Poco prima di morire, un articolo pubblicato da Chateaubriand in Francia giunse a Sant’Elena fino all’Imperatore. Diceva: “Nato in un’isola per andare a morire in un’isola, ai confini di tre continenti; gettato in mezzo ai mari dove Camoëns sembrò profetizzarlo ponendovi il genio delle tempeste, Bonaparte non può muoversi sulla sua roccia che non ne siamo avvertiti da una scossa; un passo del nuovo Adamastor all’altro polo si fa sentire a questo. Se Napoleone, sfuggito alle mani dei suoi carcerieri, si ritirasse negli Stati Uniti, i suoi sguardi legati all’Oceano basterebbero a turbare i popoli del vecchio mondo; la sua sola presenza sulla riva americana dell’Atlantico costringerebbe l’Europa a accamparsi sulla riva opposta.”

L’Imperatore disse allora a M. de Montholon (è Chateaubriand che lo racconta): “Chateaubriand ha ricevuto dalla natura il fuoco sacro: le sue opere lo attestano. Il suo stile non è quello di Racine, è quello del profeta. Se arriva al timone degli affari, è possibile che Chateaubriand si smarrisca: tanti altri vi hanno trovato la loro perdita! Ma ciò che è certo è che tutto ciò che è grande e nazionale deve corrispondere al suo genio e che egli avrebbe respinto con indignazione questi atti infamanti dell’amministrazione di allora.”

E Chateaubriand conclude: “Queste sono le mie ultime relazioni con Bonaparte. Perché non dovrei essere d’accordo che questo giudizio solletico del mio cuore la superba debolezza (2)? Molti piccoli uomini ai quali ho reso grandi servigi non mi hanno giudicato così favorevolmente che il gigante di cui avevo osato attaccare il potere.”

Così fu la relazione piena di contrasti e paradossi tra i due grandi uomini. Napoleone fu l’uomo più grande che la Francia abbia mai conosciuto e Chateaubriand il più grande scrittore della nostra letteratura così sfarzosa. Questo paradosso si ritrova nel giudizio di Chateaubriand sulla Restaurazione, che aveva pure invocato e di cui fu un attore politico importante.

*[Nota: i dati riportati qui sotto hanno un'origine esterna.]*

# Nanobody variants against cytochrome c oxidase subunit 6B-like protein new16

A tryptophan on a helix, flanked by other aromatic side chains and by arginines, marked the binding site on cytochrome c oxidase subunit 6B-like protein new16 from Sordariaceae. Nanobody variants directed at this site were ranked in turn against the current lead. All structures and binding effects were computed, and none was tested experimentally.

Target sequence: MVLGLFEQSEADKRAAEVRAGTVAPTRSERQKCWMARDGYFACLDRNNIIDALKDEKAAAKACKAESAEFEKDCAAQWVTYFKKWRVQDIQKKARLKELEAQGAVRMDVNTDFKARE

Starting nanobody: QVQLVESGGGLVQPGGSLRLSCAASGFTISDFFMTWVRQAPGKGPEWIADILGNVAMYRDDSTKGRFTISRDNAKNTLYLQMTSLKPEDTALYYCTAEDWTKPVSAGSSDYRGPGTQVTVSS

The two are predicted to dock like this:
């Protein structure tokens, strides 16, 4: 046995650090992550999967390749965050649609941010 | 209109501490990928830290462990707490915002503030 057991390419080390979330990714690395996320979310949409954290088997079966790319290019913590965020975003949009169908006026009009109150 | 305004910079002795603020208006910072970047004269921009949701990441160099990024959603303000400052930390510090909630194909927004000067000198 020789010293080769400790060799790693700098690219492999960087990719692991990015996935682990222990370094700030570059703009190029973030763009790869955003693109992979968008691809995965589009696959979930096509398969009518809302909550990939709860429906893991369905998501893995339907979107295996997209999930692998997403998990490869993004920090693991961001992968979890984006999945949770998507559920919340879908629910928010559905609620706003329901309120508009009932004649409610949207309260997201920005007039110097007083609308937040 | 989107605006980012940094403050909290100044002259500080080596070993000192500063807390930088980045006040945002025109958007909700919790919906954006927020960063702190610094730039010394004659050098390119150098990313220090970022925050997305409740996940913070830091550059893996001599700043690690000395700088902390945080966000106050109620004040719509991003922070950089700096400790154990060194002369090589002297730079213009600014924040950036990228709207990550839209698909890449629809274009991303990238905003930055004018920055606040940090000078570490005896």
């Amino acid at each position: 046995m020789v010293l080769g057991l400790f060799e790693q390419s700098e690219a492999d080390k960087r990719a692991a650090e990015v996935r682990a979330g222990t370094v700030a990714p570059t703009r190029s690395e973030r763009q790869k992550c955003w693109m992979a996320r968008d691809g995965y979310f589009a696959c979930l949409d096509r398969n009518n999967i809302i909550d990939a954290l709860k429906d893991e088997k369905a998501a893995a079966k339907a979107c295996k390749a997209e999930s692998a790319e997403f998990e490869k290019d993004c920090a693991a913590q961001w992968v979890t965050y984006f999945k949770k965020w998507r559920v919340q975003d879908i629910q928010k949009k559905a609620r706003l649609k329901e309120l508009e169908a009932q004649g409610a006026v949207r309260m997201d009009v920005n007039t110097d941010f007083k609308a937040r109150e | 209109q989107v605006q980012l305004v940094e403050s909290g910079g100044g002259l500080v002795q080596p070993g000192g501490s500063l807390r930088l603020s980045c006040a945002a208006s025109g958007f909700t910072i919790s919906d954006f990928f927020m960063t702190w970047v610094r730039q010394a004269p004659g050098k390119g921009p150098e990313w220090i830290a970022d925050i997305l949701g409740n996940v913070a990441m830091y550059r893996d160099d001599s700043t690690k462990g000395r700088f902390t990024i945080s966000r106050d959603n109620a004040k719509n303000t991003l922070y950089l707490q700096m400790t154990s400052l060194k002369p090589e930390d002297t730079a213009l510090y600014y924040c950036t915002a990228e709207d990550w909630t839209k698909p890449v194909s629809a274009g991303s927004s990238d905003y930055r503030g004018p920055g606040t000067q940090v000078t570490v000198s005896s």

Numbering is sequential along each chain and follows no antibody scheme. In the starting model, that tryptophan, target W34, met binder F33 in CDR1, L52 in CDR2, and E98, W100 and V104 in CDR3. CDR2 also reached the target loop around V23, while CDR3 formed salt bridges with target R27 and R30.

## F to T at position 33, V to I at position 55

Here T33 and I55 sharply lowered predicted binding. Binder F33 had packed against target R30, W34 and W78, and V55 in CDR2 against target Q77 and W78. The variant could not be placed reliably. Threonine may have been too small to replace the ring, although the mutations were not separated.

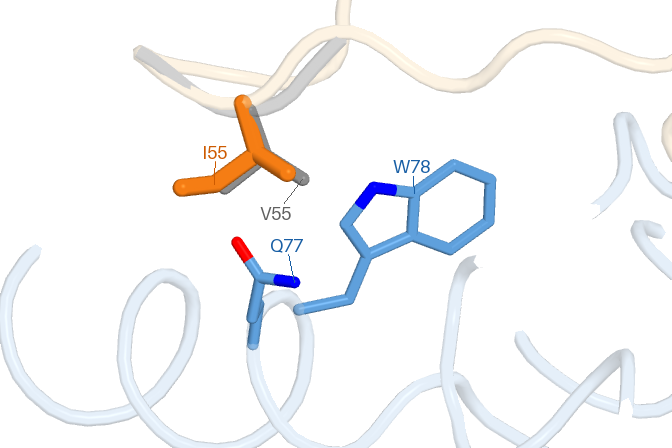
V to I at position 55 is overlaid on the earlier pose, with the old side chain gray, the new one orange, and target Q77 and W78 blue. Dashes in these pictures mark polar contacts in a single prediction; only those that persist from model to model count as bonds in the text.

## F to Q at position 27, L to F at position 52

Dice: “Ricadere da Bonaparte e dall’Impero a ciò che li ha seguiti, è cadere dalla realtà nel nulla, dalla cima di una montagna in un abisso”.

(1) ” La mia ammirazione per Bonaparte è sempre stata grande e sincera, anche se stavo attaccando Napoleone con più vivacità.” (Memorie d’Oltretomba, libro ventiduesimo, capitolo 15).
(2) Riferimento a “Ifigenia”.

Grazie a Pierre Aliotti, membro di Cercle Napoléon, per questo testo.